Tags: diagnosis, etiology, shoulder, biomechanics, chiropractic, pro, head/neck, manual therapy, treatment, controversy, debunkery, spine

Two articles on PainSci cite Wright 2013: (1) Your Back Is Not Out of Alignment(2) Is Diagnosis for Pain Problems Reliable?

PainSci notes on Wright 2013:

From the abstract: “no physical examination test of the scapula was found to be useful in differentially diagnosing pathologies of the shoulder.”

original abstract Abstracts here may not perfectly match originals, for a variety of technical and practical reasons. Some abstacts are truncated for my purposes here, if they are particularly long-winded and unhelpful. I occasionally add clarifying notes. And I make some minor corrections.

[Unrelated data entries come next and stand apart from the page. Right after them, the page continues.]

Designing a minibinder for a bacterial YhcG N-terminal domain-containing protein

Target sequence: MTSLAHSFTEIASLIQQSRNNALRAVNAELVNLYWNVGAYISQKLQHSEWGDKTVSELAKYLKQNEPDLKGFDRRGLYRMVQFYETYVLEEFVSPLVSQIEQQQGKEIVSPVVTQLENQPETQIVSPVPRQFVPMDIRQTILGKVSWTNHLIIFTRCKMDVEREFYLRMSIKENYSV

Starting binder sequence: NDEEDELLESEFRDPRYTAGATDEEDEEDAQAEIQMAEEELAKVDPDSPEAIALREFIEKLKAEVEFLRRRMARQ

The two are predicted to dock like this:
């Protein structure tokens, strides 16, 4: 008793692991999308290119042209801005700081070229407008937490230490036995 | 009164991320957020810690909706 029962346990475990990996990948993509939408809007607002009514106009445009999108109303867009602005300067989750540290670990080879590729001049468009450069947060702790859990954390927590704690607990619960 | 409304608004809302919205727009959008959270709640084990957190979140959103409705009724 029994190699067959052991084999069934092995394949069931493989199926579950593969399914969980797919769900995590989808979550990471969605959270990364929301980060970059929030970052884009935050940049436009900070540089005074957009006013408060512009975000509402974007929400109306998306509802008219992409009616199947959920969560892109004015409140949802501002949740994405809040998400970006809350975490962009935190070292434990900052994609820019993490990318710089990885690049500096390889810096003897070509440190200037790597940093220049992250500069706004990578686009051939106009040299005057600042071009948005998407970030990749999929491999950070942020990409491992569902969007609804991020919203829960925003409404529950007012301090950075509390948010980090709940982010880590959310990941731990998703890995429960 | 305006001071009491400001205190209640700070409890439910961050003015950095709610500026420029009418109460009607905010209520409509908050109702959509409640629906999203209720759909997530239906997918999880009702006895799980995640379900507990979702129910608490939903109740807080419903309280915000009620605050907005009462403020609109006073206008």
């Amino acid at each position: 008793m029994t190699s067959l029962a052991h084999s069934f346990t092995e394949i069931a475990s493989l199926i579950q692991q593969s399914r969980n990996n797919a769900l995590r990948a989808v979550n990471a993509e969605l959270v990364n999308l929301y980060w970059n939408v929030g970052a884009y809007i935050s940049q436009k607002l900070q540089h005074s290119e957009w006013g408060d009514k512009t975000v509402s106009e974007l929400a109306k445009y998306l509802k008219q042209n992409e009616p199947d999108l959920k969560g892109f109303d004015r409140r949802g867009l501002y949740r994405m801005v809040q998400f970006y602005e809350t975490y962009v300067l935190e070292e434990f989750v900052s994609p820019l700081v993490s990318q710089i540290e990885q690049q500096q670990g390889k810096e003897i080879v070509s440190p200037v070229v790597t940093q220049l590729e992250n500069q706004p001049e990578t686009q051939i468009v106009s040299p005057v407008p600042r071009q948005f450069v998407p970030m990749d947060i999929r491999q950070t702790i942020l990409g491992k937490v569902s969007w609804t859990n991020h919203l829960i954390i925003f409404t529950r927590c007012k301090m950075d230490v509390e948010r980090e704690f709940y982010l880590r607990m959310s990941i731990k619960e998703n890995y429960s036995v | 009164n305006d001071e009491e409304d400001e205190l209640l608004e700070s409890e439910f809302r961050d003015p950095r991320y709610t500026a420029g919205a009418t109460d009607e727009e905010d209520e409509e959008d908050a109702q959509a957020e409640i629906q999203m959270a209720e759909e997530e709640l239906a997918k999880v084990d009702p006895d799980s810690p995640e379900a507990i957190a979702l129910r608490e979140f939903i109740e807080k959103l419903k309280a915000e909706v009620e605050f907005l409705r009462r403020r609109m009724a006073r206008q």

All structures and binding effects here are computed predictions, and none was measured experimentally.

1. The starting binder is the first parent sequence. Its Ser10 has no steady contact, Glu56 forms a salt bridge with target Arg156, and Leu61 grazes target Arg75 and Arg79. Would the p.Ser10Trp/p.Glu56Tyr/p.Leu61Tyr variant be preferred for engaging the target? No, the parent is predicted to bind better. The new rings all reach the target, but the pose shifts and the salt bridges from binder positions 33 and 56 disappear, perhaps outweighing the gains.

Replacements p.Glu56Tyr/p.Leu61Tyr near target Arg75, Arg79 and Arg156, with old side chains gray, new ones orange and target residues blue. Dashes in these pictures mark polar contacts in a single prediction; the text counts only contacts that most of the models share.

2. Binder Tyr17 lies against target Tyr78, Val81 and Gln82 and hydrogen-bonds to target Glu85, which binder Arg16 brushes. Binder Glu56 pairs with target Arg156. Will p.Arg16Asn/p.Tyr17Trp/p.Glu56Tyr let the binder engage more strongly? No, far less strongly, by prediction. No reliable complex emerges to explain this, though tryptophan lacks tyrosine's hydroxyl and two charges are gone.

OBJECTIVE: To systematically review and critique the evidence regarding the diagnostic accuracy of physical examination tests for the scapula in patients with shoulder disorders.

METHODS: A systematic, computerised literature search of PubMED, EMBASE, CINAHL and the Cochrane Library databases (from database inception through January 2012) using keywords related to diagnostic accuracy of physical examination tests of the scapula. The Quality Assessment of Diagnostic Accuracy Studies tool was used to critique the quality of each paper.

RESULTS: Eight articles met the inclusion criteria; three were considered to be of high quality. Of the three high-quality studies, two were in reference to a 'diagnosis' of shoulder pain. Only one high-quality article referenced specific shoulder pathology of acromioclavicular dislocation with reported sensitivity of 71% and 41% for the scapular dyskinesis and SICK scapula test, respectively.

CONCLUSIONS: Overall, no physical examination test of the scapula was found to be useful in differentially diagnosing pathologies of the shoulder.